Whenever a line carries the word "METFAQLVVRALREFRRENRGLSPEDIVDPEAHRAFLAAAAPLGPENLGPLAVYLHERFGDGDPRYRTLFADALDEERRRR", pull it out of the entries.

# # # #

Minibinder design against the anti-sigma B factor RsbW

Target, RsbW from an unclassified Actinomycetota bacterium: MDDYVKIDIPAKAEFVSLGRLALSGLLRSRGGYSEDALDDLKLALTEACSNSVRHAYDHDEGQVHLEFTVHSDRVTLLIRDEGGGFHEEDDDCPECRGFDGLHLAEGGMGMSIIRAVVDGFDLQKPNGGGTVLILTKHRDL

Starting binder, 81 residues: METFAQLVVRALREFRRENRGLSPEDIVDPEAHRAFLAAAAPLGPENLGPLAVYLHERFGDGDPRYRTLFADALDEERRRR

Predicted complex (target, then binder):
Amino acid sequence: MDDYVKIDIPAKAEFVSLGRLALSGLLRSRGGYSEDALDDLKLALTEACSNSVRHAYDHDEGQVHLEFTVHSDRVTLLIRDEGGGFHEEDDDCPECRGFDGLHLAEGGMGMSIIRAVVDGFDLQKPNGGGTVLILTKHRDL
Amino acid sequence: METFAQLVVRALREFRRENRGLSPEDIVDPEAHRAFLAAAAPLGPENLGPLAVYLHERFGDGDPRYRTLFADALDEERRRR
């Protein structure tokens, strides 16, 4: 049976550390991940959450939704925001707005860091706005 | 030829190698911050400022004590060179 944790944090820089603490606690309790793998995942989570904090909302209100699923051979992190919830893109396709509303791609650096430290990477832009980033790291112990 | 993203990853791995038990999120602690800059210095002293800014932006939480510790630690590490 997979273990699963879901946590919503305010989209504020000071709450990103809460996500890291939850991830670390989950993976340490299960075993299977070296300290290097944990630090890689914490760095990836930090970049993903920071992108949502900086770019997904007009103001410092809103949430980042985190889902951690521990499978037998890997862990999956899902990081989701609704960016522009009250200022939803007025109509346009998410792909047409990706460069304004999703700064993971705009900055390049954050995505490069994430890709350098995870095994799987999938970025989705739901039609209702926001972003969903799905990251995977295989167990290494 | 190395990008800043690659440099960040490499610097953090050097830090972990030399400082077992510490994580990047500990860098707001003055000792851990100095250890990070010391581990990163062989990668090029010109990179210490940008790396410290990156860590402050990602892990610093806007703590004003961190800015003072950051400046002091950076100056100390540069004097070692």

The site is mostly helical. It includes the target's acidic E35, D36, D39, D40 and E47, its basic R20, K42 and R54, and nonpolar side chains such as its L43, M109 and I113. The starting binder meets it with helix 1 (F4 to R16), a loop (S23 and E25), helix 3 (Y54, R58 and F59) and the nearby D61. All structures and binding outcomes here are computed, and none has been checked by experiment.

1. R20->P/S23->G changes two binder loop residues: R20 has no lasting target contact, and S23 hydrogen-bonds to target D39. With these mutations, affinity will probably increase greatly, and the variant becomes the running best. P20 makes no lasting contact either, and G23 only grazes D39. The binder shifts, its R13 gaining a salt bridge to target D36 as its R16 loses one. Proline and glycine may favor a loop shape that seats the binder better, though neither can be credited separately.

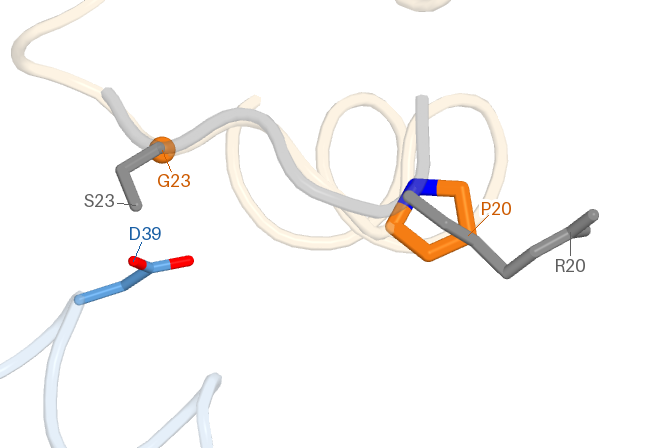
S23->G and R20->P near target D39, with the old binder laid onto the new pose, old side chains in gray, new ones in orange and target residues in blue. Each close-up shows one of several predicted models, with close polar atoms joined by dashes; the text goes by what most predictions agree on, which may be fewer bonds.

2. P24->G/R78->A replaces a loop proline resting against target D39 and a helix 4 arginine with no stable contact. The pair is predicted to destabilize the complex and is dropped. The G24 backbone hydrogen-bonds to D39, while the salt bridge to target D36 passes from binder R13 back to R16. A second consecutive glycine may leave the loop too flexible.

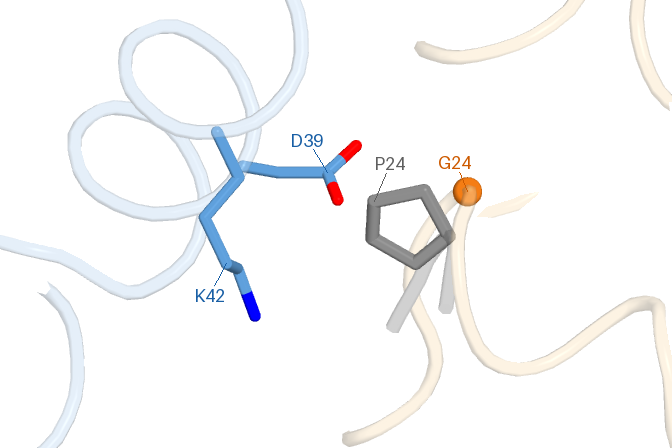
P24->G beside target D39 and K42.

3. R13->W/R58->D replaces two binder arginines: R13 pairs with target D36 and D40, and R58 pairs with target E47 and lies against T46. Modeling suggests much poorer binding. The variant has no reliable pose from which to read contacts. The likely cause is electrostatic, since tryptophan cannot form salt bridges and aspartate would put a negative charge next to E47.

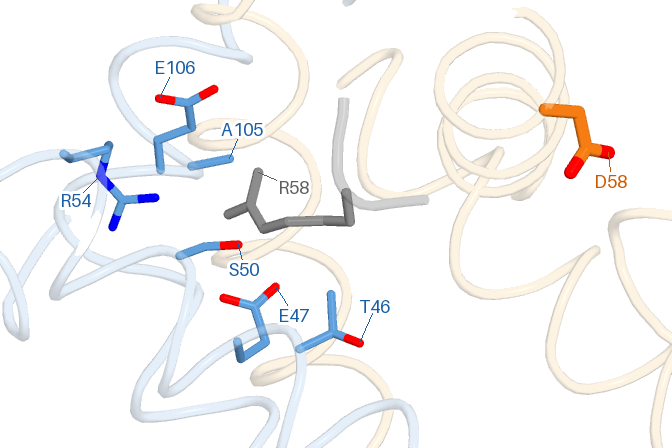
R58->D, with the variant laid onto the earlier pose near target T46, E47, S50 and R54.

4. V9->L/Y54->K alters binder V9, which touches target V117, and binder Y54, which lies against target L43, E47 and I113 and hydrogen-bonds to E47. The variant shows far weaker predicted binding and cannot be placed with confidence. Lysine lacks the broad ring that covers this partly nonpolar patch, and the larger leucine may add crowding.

# # # #

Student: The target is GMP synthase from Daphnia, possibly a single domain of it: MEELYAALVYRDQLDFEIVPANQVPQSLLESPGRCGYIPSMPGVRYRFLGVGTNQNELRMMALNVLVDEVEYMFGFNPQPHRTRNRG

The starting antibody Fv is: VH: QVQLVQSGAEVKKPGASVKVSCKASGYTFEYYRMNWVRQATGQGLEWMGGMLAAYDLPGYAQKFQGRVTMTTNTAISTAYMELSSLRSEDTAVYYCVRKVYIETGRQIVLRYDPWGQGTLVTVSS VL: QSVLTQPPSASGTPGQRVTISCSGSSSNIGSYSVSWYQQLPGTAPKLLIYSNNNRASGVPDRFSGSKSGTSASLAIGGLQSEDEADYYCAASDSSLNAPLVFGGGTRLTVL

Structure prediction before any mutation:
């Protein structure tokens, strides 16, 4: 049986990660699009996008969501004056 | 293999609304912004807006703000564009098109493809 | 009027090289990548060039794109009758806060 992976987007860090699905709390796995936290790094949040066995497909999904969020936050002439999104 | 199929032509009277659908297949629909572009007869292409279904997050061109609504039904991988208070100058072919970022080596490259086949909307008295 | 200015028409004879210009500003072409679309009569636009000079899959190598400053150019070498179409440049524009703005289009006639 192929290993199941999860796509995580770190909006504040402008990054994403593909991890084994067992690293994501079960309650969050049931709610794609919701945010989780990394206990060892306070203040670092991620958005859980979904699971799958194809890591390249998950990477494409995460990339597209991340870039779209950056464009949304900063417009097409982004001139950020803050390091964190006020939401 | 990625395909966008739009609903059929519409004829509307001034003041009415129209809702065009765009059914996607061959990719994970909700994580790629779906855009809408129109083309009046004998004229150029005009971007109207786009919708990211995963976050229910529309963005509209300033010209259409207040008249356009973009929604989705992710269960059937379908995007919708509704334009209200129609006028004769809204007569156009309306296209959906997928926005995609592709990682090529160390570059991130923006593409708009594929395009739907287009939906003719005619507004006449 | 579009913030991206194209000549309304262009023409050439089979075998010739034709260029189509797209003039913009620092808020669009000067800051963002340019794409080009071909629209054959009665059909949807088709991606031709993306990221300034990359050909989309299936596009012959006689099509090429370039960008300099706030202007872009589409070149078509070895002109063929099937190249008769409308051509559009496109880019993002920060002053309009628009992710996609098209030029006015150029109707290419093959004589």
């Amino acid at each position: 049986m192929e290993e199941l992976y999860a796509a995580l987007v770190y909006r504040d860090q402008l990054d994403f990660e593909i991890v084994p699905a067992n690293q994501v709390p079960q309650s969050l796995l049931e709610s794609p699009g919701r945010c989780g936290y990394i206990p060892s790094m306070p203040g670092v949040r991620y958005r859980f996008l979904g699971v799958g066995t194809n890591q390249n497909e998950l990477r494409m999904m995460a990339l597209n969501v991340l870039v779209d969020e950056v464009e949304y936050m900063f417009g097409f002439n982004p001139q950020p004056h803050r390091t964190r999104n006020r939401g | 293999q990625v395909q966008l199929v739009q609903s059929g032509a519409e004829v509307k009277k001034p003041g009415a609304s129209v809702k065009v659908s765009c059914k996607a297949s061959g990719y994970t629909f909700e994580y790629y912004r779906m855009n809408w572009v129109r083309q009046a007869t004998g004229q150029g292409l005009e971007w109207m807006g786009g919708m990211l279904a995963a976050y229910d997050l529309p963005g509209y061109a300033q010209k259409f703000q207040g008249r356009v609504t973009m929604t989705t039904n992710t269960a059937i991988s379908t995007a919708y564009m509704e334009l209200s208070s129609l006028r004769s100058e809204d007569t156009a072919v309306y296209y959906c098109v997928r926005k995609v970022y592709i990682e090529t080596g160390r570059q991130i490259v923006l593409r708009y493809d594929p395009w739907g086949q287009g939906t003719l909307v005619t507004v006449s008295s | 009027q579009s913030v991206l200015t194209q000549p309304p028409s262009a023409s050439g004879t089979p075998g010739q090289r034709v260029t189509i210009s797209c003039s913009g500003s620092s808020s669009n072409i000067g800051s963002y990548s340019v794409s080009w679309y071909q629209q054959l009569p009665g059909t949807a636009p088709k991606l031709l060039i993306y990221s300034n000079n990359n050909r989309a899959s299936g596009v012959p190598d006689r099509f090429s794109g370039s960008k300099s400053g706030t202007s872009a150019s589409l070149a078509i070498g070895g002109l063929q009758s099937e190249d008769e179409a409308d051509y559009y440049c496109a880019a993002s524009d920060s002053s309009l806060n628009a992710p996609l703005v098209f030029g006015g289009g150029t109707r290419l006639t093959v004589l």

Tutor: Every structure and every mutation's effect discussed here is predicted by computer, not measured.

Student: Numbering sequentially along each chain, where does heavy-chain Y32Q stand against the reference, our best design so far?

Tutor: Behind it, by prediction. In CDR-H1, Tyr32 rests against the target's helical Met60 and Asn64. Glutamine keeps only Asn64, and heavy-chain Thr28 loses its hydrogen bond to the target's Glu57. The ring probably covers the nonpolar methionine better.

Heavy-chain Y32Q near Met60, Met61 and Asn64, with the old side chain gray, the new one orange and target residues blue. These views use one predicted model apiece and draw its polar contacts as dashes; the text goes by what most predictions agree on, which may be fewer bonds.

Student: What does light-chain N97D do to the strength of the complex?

# # # #

● Task result:
Starting binder, 81 residues: METFAQLVVRALREFRRENRGLSPEDIVDPEAHRAFLAAAAPLGPENLGPLAVYLHERFGDGDPRYRTLFADALDEERRRR
Amino acid sequence: METFAQLVVRALREFRRENRGLSPEDIVDPEAHRAFLAAAAPLGPENLGPLAVYLHERFGDGDPRYRTLFADALDEERRRR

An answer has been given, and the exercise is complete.